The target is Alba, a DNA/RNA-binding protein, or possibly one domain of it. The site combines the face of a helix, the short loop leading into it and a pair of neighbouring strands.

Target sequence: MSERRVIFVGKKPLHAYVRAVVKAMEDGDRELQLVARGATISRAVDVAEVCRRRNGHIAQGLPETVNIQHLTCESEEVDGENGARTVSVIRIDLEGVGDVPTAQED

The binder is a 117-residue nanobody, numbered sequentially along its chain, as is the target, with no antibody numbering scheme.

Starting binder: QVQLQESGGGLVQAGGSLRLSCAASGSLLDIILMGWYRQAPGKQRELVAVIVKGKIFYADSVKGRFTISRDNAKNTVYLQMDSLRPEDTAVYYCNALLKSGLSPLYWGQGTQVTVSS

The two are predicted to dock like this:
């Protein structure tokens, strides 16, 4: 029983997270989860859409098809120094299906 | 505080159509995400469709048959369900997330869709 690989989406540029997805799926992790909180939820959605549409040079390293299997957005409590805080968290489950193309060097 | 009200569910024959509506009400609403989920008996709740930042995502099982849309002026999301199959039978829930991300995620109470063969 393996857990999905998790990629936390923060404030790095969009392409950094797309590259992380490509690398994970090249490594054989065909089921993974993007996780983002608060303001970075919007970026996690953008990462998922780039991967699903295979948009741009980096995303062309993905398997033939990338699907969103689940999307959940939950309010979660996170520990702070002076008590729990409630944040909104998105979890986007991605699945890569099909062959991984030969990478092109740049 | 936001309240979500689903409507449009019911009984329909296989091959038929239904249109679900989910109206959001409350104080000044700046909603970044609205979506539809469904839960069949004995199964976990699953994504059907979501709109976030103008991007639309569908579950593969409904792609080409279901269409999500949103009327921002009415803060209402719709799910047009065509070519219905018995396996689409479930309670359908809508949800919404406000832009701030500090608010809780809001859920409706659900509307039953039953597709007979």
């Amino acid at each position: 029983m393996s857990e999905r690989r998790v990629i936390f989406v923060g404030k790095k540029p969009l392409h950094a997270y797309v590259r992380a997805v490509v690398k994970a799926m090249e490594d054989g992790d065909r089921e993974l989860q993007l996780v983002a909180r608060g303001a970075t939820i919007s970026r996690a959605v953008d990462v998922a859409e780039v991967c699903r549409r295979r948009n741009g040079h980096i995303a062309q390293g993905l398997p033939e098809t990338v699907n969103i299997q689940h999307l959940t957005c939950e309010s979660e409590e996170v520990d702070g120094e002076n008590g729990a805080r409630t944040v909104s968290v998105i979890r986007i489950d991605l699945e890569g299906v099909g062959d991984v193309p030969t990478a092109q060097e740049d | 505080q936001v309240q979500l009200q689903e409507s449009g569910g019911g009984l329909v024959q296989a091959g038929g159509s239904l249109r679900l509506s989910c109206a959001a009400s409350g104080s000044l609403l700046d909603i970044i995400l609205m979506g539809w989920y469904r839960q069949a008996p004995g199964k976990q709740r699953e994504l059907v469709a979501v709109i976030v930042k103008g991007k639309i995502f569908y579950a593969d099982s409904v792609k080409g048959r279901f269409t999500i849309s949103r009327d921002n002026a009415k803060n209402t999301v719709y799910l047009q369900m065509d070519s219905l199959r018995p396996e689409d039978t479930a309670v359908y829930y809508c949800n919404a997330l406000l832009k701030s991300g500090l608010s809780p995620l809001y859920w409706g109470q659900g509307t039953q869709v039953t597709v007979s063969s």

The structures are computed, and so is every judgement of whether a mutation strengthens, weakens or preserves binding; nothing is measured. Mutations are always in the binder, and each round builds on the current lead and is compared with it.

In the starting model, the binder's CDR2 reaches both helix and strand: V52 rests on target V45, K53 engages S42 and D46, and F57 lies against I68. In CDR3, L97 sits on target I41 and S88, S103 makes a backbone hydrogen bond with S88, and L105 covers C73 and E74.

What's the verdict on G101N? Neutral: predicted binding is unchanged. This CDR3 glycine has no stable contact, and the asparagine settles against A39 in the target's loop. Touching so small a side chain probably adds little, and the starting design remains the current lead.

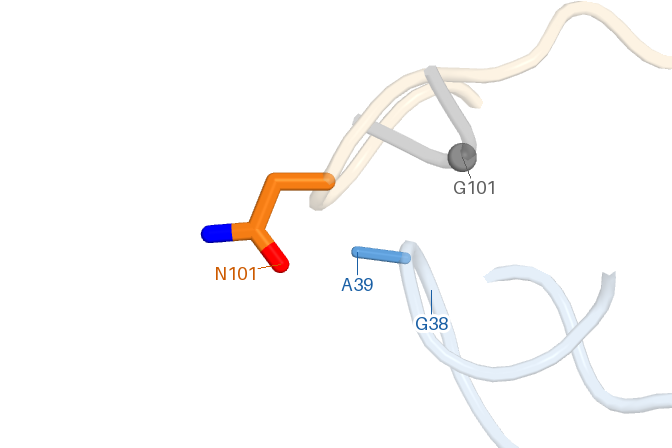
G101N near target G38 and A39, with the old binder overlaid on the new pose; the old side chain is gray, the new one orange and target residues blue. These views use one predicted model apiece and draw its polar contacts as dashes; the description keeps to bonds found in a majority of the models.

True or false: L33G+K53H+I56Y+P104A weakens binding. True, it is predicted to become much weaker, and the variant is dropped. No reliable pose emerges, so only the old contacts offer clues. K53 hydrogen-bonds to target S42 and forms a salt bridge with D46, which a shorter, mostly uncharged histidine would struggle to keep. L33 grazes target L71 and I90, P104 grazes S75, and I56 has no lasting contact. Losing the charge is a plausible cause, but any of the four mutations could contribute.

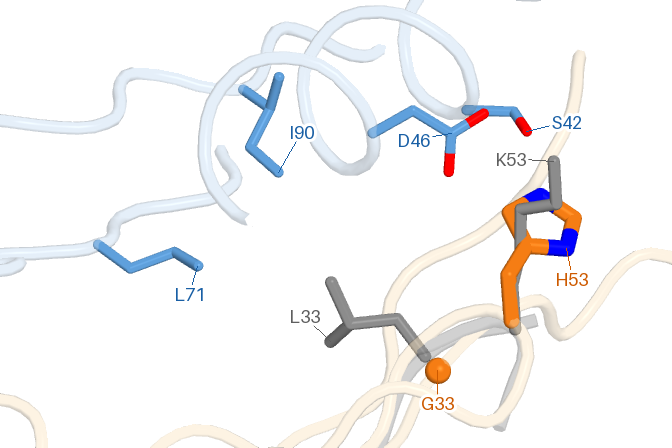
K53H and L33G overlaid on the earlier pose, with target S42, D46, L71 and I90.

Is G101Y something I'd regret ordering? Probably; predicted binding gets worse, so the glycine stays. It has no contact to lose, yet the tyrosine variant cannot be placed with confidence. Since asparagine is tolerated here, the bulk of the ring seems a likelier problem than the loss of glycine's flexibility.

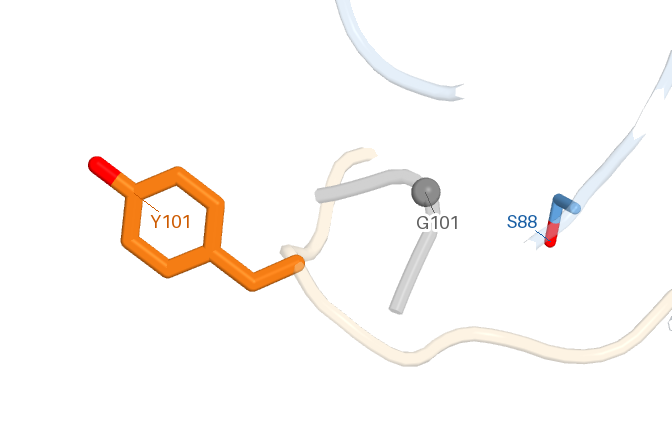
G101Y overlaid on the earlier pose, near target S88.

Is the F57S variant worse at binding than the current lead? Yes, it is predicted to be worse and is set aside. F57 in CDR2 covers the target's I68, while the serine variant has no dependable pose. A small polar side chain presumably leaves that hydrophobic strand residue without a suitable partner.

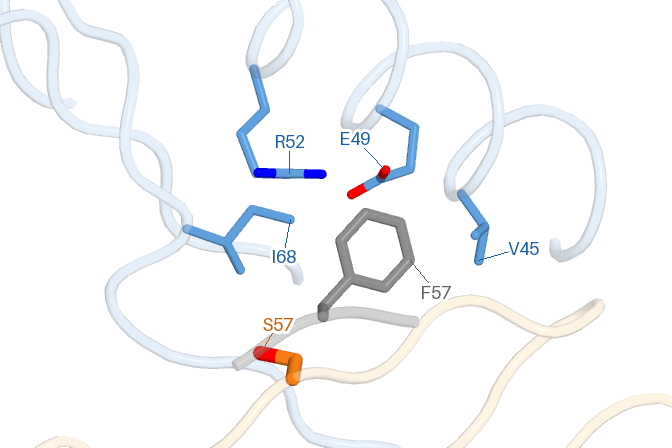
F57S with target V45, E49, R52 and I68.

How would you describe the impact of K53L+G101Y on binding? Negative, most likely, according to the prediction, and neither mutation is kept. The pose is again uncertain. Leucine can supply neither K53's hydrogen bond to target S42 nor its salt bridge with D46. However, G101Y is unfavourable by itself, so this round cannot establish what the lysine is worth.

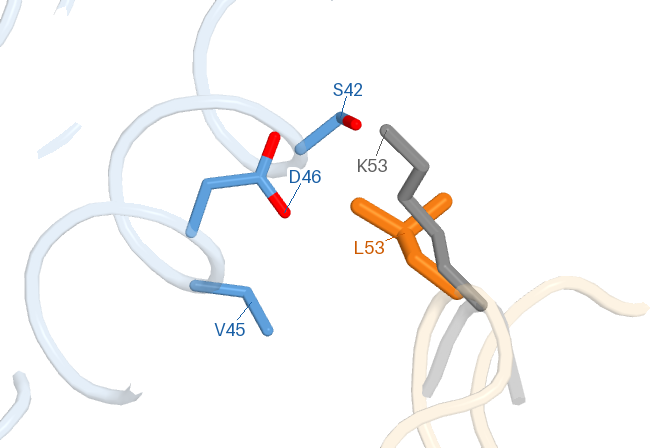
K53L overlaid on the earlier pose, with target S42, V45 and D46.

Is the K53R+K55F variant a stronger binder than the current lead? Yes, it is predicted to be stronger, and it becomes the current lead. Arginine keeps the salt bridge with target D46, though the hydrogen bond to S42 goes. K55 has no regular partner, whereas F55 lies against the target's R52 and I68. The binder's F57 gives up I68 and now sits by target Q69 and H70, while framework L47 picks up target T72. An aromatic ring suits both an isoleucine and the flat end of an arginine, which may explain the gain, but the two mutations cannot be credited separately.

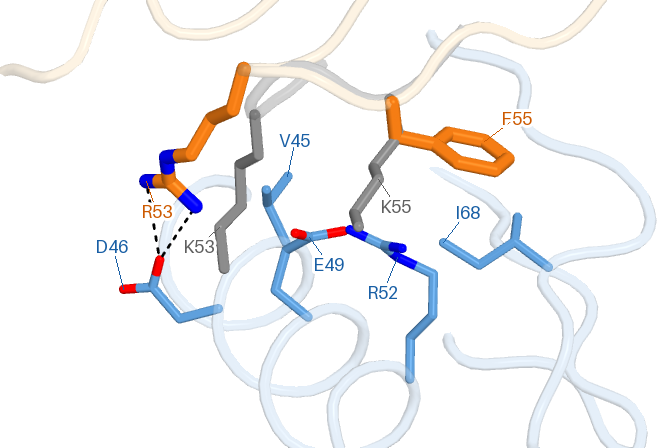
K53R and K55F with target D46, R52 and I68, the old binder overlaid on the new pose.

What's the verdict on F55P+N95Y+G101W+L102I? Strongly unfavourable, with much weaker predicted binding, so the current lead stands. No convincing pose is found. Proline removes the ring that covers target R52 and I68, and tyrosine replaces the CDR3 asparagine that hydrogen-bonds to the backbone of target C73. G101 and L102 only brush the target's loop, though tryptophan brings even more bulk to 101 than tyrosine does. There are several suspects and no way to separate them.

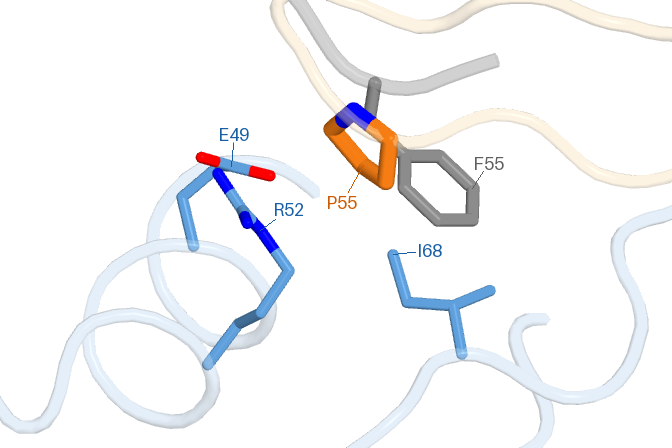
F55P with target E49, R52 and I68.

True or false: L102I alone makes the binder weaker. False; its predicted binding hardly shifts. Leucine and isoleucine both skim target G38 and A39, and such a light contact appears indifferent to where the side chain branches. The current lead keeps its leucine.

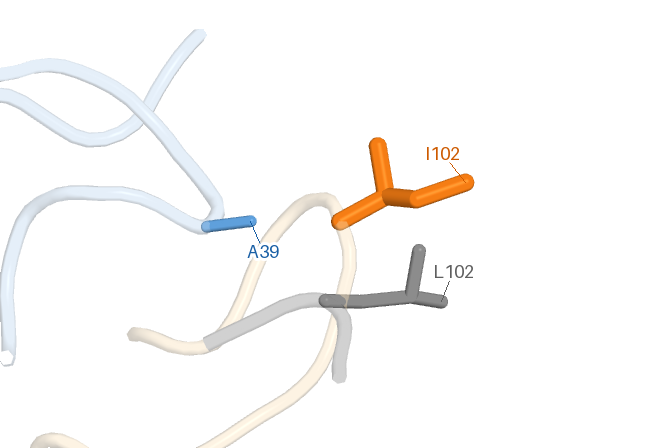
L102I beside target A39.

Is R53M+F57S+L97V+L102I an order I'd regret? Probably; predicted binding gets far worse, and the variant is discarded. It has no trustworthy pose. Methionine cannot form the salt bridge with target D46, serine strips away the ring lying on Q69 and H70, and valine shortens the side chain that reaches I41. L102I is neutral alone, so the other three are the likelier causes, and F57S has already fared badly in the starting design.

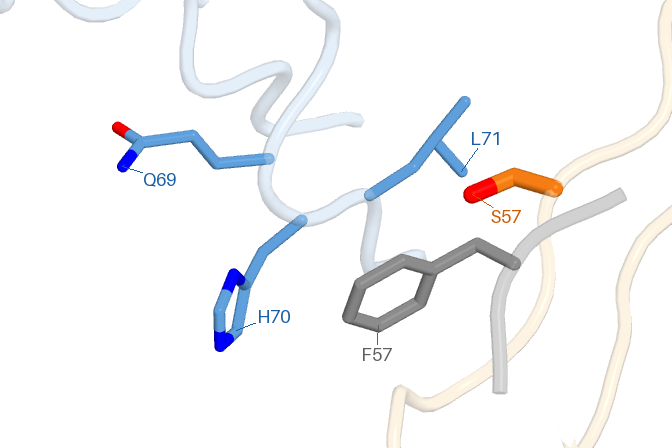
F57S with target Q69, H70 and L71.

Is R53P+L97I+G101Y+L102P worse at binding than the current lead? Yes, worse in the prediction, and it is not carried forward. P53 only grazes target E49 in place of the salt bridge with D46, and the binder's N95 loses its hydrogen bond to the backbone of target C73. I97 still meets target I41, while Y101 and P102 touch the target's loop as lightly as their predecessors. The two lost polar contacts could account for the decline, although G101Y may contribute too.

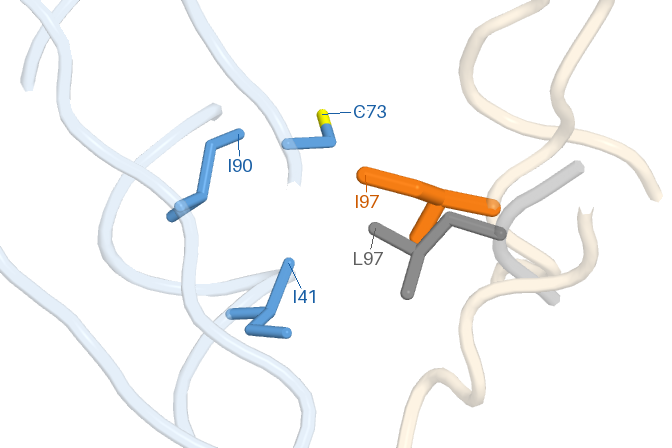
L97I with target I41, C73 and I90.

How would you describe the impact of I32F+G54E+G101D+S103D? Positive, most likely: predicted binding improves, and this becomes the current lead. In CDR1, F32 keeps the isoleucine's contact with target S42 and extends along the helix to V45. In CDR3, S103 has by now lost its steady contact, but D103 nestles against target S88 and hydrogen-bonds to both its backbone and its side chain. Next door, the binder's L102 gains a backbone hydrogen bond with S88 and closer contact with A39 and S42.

•••

» Requirement
Every line of the records that includes the word "earlier" should be gathered.

» Exercise solution
K53H and L33G overlaid on the earlier pose, with target S42, D46, L71 and I90.
G101Y overlaid on the earlier pose, near target S88.
K53L overlaid on the earlier pose, with target S42, V45 and D46.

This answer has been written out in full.